====== Entries provided ======

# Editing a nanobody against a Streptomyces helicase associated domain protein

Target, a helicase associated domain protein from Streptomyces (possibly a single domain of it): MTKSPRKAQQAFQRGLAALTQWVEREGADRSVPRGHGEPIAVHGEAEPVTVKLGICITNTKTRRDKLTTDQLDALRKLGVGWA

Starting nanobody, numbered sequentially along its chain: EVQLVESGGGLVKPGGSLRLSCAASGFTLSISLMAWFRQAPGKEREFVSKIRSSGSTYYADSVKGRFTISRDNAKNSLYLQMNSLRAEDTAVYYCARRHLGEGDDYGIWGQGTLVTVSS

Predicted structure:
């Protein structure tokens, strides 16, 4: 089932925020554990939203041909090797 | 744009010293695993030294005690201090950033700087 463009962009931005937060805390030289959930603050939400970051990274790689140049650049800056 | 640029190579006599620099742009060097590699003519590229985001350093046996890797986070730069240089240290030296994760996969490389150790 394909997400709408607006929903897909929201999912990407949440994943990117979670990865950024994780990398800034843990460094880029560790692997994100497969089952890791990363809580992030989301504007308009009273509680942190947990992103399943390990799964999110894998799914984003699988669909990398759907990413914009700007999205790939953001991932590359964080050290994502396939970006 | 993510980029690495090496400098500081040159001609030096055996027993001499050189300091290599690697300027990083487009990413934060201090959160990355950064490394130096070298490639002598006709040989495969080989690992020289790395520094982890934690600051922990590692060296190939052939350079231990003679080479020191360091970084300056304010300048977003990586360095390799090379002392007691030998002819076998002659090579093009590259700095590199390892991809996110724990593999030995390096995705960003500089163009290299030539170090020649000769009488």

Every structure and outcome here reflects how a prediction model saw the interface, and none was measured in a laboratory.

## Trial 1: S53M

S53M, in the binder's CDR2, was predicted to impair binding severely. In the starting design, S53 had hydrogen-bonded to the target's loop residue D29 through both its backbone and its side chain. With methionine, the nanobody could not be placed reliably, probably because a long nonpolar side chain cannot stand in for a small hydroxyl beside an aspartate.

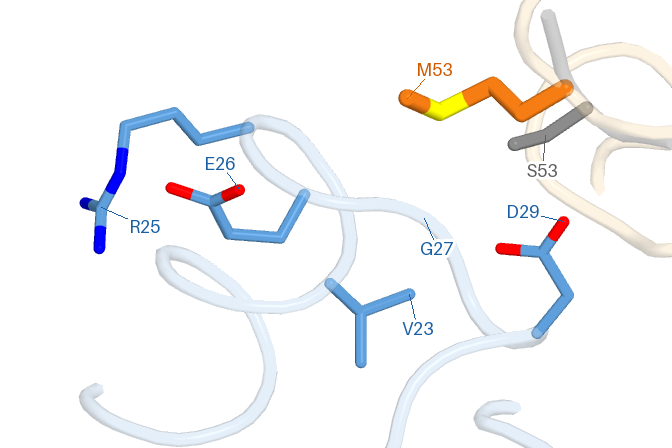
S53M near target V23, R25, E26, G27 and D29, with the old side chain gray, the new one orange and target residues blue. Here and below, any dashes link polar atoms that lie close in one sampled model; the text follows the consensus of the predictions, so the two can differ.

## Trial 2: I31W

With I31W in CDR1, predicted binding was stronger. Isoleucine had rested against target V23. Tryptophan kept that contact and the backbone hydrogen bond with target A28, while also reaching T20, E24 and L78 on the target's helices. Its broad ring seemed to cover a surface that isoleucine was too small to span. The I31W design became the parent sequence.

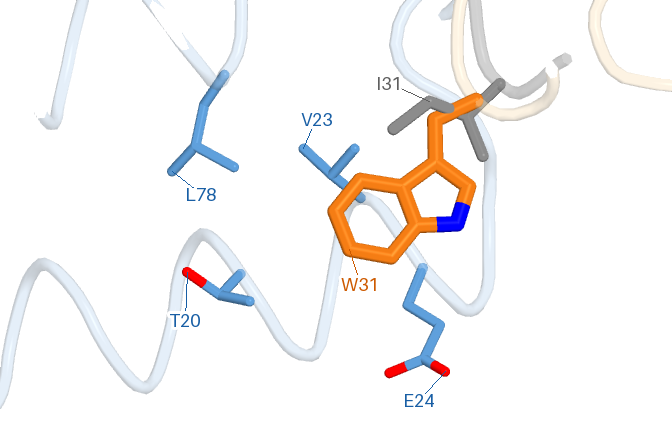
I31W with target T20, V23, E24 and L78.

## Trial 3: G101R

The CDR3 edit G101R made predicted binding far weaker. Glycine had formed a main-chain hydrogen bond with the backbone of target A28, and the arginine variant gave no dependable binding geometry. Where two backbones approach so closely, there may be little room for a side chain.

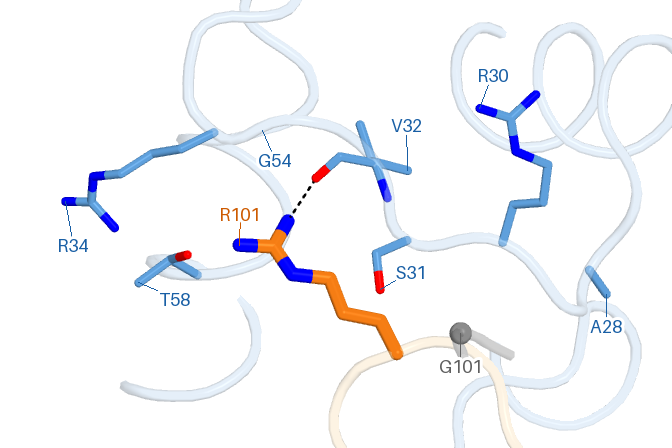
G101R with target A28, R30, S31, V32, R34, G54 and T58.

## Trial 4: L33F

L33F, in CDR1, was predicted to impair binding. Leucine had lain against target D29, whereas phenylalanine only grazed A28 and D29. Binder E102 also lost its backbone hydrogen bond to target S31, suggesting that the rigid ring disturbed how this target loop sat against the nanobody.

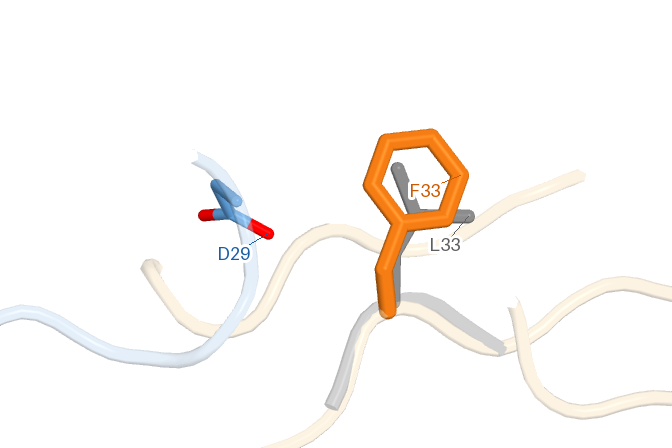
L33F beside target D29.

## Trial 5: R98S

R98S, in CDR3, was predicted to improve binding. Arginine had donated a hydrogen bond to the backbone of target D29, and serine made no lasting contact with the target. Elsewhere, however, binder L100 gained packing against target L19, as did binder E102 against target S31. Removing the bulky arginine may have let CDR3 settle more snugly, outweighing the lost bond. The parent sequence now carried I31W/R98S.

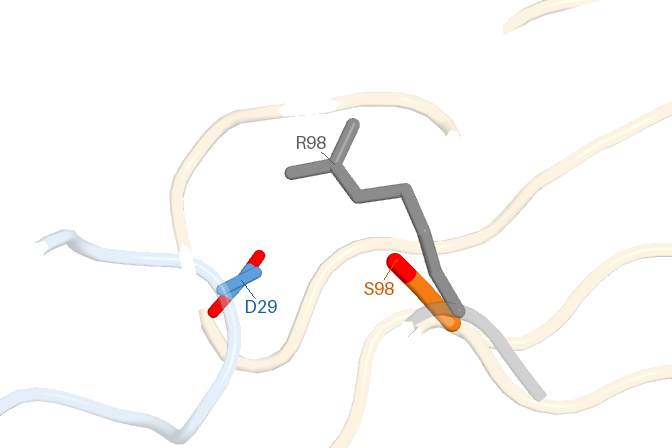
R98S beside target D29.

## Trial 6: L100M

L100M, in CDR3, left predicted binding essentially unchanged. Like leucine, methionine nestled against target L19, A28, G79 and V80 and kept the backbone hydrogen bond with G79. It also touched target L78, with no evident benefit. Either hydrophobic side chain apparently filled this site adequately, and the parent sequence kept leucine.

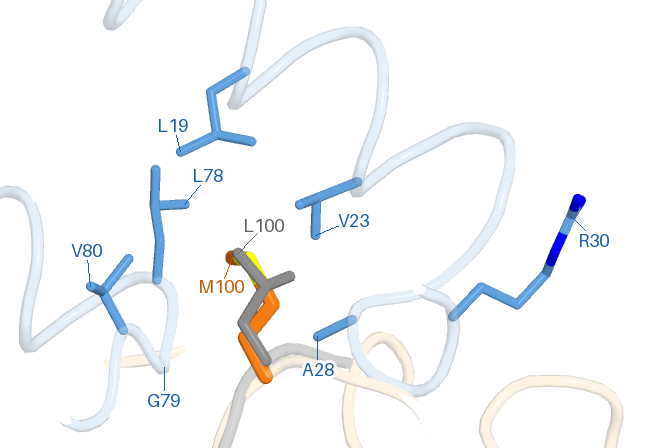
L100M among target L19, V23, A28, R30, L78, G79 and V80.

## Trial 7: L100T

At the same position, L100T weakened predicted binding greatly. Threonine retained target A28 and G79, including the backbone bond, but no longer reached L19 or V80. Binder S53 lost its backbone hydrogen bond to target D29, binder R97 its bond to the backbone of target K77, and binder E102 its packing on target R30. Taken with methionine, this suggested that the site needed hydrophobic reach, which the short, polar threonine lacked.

======

## Requirement
Give again, exactly as written above, each line from the one that has "## Trial 4: L33F" to the one that has "## Trial 5: R98S", both included; omit the pictures.

## Task solution
## Trial 4: L33F

L33F, in CDR1, was predicted to impair binding. Leucine had lain against target D29, whereas phenylalanine only grazed A28 and D29. Binder E102 also lost its backbone hydrogen bond to target S31, suggesting that the rigid ring disturbed how this target loop sat against the nanobody.

L33F beside target D29.

## Trial 5: R98S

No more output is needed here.